By most standards, Osipian’s office is empty. No framed degree on the wall, no prominent photograph with a former cabinet member, no books on the shelf. Just a desk, a computer, and a phone. Osipian joined George Mason’s faculty less than three months ago, but the hermetic quality of his office is by choice.

His schedule is equally monkish.

“I enjoy my office, workplace and my computer,” he said. “I’m here from 9 in the morning until 11 at night, and I’m here seven days a week.”

He doesn’t like breaks, holidays, or vacations. He doesn’t even drink coffee.

This is Osipian’s office until the end of 2019. The hope is that Osipian will teach some of his findings to George Mason students during the fall semester. For now, he spends his days trawling through data he collected back in Eastern Europe, or reading about Ukraine’s upcoming presidential election.

Once a week, he meets with other endangered academics online to share personal stories and research. George Mason University is a member of the New University in Exile Consortium, the spiritual successor of an initiative at the New School in New York, which rescued at-risk academics during the rise of fascism in 1930s Europe. There are 13 member universities in NUEC, each hosting at least one endangered scholar. The consortium doesn’t relocate scholars the way its forerunner did, but it does seek to curb the sense of isolation amongst relocated academics.

“For the most part it was clear to me that what happens when they’re uprooted is that their sense of loss of identity, who they are, being uprooted is profound, and that’s not being dealt with. That has become our mission,” says New School faculty member and NUEC founder Arien Macks.

With community comes security.
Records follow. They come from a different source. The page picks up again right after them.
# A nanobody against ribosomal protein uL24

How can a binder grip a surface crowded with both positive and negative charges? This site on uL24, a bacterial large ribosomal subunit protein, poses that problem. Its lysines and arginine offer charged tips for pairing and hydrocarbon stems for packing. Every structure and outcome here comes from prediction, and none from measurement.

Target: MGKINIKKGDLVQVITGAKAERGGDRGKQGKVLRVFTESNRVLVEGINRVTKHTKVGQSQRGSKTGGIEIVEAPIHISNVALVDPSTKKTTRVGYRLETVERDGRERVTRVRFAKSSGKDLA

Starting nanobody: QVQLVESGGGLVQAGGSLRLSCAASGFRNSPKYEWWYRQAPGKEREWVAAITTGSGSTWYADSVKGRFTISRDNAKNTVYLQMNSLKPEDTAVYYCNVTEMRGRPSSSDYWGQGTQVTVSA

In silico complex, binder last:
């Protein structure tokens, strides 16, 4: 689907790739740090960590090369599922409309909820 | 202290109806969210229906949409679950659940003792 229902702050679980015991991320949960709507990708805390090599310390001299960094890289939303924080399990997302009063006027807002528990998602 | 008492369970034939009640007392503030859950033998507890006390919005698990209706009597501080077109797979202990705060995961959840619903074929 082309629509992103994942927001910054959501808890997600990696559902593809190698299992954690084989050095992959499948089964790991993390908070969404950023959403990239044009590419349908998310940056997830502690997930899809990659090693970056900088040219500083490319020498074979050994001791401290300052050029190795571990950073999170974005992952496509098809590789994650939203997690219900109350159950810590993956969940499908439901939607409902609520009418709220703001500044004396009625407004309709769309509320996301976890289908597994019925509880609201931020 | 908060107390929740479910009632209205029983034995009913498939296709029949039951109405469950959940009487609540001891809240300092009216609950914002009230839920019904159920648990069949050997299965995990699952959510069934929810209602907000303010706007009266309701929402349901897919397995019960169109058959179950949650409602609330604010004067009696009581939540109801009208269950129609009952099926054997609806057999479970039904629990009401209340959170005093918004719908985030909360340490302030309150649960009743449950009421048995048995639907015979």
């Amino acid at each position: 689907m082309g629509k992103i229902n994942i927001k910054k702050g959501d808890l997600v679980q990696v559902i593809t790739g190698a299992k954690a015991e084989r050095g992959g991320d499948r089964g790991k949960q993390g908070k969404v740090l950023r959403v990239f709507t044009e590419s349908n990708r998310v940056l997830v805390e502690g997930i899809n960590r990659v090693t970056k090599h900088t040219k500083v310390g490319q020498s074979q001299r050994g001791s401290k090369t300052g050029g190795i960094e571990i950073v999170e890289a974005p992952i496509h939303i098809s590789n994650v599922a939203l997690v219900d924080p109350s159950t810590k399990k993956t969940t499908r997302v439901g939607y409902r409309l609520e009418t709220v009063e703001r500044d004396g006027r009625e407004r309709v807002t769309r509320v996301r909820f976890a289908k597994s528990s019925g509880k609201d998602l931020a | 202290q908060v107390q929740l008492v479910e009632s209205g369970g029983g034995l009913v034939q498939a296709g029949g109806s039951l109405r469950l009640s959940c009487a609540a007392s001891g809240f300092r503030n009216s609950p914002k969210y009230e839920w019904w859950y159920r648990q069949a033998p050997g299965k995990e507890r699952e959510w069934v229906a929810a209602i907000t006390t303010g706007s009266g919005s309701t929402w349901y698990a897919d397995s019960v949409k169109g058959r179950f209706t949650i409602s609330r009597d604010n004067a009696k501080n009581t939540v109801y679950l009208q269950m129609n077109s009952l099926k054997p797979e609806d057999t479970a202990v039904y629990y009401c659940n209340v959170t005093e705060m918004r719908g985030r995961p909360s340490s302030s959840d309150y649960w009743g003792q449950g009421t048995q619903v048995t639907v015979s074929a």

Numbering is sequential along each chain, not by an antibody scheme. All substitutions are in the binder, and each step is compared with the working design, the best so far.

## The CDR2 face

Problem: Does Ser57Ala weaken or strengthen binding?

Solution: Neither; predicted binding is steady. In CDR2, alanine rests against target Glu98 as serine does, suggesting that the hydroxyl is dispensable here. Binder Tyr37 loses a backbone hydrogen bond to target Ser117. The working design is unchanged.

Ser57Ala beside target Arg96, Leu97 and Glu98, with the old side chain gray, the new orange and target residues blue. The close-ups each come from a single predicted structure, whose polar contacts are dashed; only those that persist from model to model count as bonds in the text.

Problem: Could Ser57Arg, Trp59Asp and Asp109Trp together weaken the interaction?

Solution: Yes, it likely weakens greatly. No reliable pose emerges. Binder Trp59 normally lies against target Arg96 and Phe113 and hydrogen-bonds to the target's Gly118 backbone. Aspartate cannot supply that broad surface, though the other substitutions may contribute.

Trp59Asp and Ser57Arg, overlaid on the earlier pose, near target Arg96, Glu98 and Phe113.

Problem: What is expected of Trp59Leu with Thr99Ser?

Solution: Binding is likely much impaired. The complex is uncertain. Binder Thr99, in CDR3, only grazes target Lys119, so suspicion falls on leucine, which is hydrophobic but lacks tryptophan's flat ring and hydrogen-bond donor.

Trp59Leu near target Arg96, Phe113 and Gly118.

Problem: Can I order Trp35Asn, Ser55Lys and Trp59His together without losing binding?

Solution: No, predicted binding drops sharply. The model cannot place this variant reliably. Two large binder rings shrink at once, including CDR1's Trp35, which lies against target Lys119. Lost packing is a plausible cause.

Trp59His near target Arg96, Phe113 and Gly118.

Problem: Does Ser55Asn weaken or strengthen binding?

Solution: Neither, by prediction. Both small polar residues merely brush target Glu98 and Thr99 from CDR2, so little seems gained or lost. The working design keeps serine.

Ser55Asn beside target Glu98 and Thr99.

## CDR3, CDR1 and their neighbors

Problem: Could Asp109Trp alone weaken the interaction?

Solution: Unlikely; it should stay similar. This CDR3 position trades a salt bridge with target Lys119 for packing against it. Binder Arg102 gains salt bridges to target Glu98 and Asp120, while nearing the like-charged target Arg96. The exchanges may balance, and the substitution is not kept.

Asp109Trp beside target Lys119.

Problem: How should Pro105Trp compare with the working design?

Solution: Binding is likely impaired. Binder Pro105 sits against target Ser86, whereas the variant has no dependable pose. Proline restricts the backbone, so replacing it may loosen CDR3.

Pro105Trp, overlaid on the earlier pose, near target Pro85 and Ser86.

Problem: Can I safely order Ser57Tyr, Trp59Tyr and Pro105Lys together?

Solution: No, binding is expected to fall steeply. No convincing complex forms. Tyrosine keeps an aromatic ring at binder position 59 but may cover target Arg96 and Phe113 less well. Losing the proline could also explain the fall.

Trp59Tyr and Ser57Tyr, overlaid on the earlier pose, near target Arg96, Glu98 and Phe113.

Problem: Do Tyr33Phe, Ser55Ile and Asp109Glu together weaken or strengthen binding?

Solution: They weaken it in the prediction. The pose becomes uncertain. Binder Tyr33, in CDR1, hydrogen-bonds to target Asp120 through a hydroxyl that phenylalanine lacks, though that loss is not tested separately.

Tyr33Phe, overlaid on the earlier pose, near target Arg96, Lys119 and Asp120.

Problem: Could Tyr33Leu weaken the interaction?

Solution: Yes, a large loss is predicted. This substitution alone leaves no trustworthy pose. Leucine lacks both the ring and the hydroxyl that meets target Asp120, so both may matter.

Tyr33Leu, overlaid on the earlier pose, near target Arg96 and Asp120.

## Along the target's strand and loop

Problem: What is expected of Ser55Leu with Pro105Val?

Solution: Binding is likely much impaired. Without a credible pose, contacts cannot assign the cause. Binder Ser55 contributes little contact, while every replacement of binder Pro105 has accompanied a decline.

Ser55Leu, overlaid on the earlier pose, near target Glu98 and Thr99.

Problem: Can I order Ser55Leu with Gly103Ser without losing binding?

Though, online seminars can’t guarantee Osipian a minimalistic office to call his own.

Mark Rozell, the dean of the Schar School, says the university hopes to regularly host endangered scholars after Osipian leaves. (The SRF is renewable only once. That means a new application every year, a new university, and little certainty that he’ll be accepted in each successive attempt to secure another institution to leapfrog to.) And Ukraine? 

“Eventually, I will go back,” Osipian says.